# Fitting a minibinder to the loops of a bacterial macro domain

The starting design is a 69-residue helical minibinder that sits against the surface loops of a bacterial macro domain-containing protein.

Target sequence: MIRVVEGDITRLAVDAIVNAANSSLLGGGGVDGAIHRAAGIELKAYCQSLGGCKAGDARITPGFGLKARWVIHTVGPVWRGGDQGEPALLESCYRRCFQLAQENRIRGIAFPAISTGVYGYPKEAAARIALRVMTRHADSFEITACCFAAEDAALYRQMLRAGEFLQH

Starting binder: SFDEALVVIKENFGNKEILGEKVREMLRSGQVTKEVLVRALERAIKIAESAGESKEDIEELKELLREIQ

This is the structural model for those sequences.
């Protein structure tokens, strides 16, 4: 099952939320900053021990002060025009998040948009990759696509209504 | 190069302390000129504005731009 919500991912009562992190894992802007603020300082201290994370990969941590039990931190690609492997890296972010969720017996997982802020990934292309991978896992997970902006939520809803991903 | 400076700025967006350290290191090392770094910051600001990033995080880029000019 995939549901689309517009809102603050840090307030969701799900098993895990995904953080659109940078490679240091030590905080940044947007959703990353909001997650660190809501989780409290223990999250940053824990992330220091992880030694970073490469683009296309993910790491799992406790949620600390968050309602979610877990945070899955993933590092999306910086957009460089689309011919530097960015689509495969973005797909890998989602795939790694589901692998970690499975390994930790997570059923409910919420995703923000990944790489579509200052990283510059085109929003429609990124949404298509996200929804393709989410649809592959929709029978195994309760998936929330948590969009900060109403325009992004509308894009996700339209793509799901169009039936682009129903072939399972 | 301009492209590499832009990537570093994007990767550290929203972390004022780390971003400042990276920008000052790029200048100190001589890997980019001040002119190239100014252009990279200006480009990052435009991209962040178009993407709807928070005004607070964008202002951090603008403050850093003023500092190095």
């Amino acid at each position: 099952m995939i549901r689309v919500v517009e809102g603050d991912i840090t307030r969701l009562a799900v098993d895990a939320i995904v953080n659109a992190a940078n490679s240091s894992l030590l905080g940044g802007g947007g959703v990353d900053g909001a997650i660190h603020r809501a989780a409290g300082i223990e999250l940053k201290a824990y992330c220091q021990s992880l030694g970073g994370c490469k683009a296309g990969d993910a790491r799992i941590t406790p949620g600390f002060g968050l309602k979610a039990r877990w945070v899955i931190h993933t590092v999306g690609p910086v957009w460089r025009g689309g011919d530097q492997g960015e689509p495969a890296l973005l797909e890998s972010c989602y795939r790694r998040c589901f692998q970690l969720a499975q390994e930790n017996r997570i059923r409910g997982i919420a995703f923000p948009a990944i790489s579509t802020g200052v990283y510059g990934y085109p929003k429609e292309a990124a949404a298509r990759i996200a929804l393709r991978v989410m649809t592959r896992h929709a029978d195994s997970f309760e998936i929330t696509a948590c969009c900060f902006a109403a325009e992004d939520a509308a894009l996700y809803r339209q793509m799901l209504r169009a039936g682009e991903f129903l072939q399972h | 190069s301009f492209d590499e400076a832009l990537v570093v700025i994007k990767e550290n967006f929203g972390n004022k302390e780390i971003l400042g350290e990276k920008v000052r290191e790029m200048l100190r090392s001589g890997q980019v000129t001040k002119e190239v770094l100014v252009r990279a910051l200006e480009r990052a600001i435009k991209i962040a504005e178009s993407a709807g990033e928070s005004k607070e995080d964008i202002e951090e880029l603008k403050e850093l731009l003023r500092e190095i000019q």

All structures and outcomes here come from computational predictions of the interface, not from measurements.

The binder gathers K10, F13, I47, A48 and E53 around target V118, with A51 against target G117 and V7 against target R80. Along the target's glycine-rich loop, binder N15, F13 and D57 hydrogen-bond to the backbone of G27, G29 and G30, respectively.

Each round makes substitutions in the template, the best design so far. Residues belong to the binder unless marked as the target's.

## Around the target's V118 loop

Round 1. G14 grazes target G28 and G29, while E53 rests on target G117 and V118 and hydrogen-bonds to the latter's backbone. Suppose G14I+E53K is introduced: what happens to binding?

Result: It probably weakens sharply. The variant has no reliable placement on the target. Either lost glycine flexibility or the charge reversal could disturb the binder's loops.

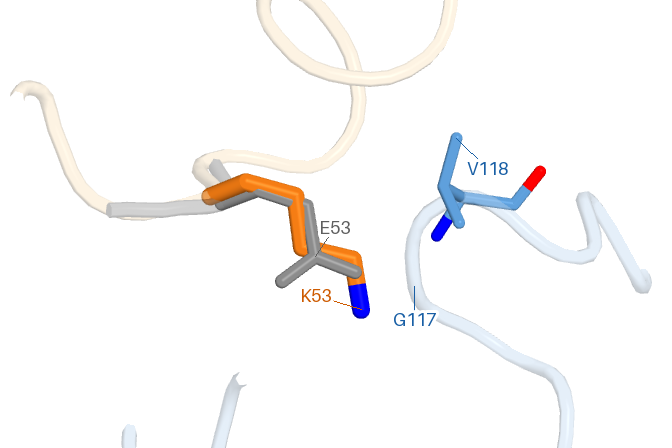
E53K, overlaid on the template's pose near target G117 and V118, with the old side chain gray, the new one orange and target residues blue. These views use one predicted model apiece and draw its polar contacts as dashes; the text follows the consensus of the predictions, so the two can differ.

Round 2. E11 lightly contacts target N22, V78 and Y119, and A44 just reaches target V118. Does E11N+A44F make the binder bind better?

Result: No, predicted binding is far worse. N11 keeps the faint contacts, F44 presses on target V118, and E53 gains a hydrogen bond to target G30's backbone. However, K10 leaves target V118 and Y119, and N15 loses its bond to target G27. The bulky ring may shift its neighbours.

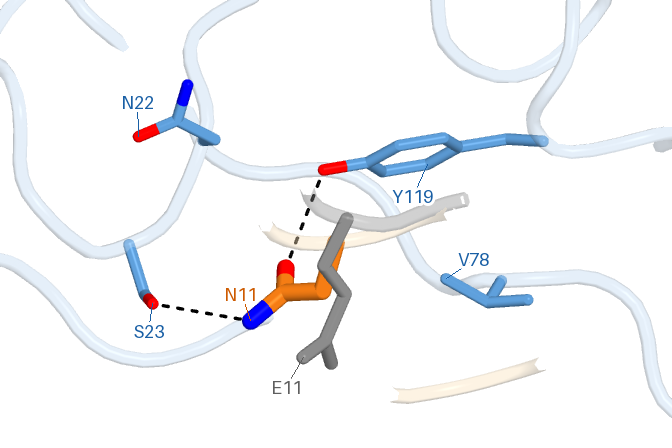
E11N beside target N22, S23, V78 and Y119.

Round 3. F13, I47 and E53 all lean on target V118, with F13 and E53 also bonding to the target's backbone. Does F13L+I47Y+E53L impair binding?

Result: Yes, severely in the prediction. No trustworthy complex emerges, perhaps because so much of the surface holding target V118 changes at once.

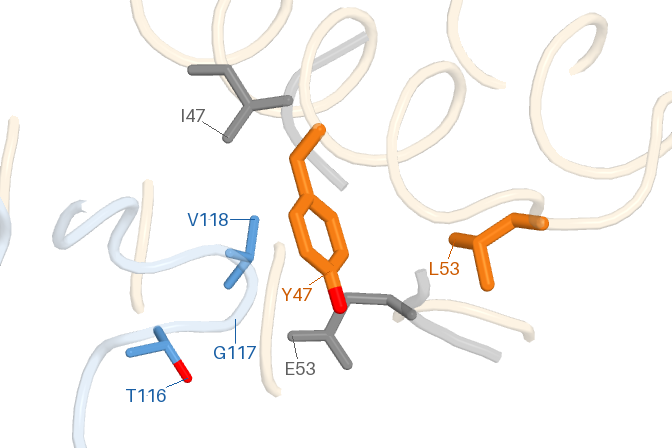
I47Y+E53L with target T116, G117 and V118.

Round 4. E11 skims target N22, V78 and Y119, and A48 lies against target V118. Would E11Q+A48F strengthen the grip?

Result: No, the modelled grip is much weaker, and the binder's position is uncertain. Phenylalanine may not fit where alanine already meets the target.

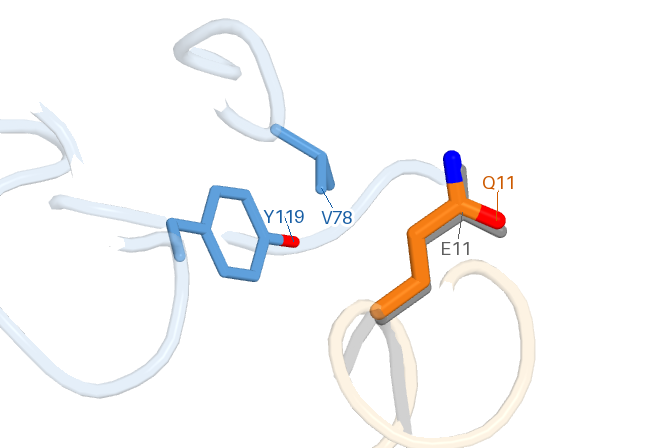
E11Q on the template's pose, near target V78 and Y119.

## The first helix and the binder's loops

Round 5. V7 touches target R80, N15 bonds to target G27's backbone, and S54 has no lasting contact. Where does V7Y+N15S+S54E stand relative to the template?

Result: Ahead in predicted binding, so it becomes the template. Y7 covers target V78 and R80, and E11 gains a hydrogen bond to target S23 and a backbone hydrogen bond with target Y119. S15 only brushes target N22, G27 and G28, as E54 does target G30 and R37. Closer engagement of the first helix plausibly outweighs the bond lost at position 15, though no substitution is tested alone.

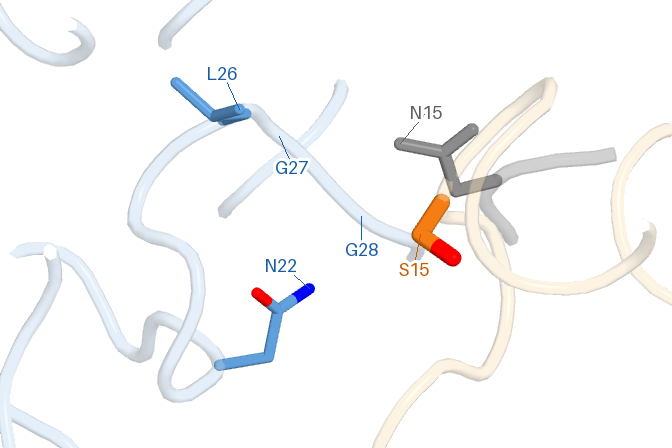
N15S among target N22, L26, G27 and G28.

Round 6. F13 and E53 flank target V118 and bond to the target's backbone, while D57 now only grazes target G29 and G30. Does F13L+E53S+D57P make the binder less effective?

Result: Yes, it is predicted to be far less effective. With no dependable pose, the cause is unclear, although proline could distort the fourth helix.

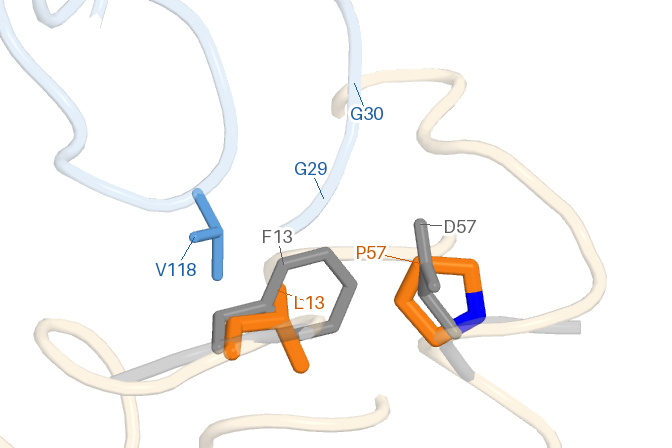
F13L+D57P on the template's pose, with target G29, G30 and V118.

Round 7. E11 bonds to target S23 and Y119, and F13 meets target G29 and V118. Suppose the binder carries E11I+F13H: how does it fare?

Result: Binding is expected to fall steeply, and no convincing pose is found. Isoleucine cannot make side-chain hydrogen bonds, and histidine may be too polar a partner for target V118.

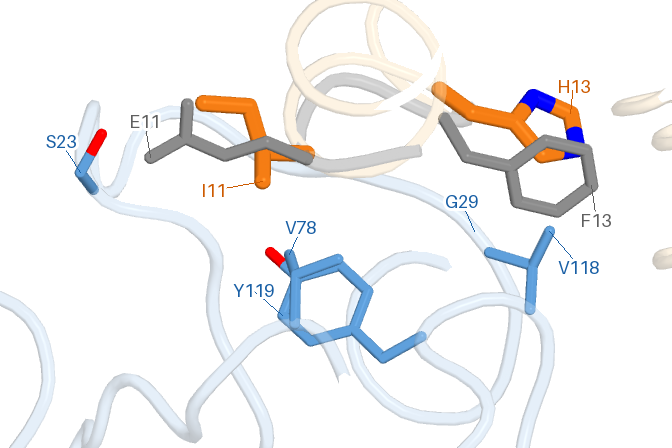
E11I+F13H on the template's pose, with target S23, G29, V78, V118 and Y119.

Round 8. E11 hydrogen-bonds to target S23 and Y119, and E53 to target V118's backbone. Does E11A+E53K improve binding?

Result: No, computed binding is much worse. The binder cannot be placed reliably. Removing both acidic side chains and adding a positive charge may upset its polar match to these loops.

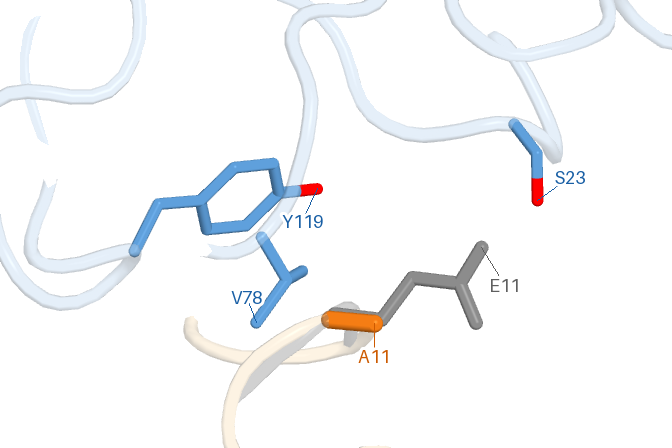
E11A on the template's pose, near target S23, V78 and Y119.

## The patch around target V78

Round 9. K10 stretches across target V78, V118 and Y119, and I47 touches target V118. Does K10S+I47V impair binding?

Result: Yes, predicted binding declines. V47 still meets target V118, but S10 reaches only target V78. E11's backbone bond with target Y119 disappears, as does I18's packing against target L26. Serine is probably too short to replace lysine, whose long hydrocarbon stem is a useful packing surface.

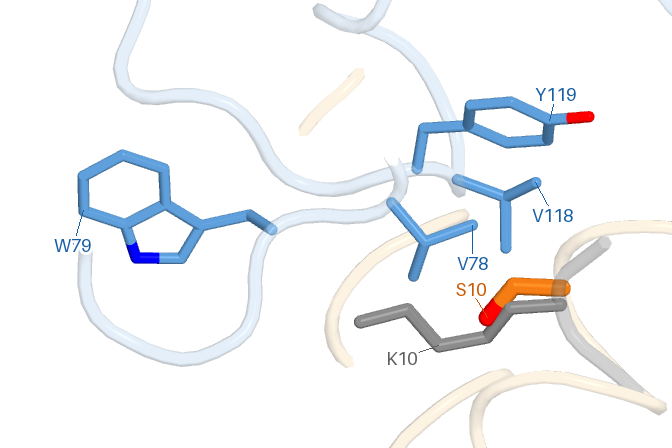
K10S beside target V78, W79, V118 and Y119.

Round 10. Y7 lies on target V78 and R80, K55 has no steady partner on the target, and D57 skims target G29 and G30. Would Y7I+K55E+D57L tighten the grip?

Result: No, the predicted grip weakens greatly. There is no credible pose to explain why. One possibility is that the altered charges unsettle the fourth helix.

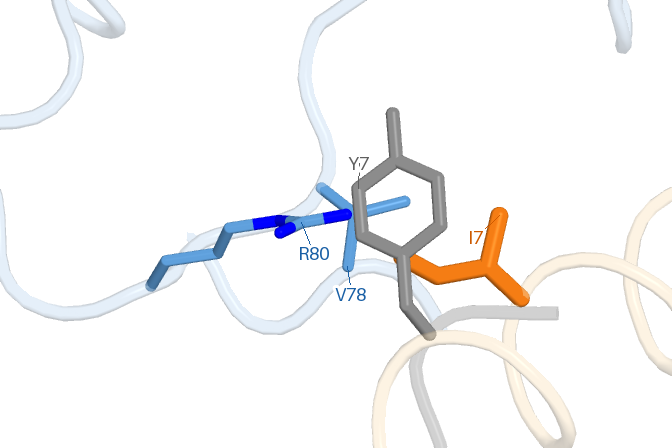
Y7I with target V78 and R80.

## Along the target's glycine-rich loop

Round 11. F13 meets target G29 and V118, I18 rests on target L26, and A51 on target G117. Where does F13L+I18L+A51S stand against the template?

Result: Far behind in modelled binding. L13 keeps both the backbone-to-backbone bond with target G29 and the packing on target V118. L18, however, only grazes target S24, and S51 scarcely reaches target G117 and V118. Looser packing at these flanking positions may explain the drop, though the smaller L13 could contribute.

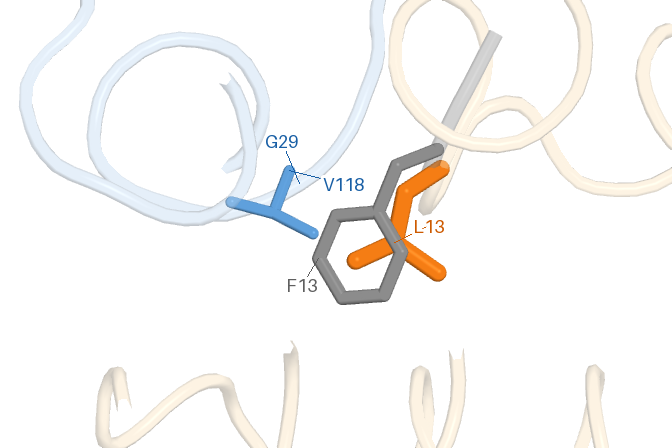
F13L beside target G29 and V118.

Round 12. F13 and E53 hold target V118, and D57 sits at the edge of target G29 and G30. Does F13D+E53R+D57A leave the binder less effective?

----------

Your instructions — Output exactly the lines above that lie between the line with "Result: Yes, predicted" and the line with "Round 11. F13", those two lines included, and no pictures.

Task result —
Result: Yes, predicted binding declines. V47 still meets target V118, but S10 reaches only target V78. E11's backbone bond with target Y119 disappears, as does I18's packing against target L26. Serine is probably too short to replace lysine, whose long hydrocarbon stem is a useful packing surface.

K10S beside target V78, W79, V118 and Y119.

Round 10. Y7 lies on target V78 and R80, K55 has no steady partner on the target, and D57 skims target G29 and G30. Would Y7I+K55E+D57L tighten the grip?

Result: No, the predicted grip weakens greatly. There is no credible pose to explain why. One possibility is that the altered charges unsettle the fourth helix.

Y7I with target V78 and R80.

## Along the target's glycine-rich loop

Round 11. F13 meets target G29 and V118, I18 rests on target L26, and A51 on target G117. Where does F13L+I18L+A51S stand against the template?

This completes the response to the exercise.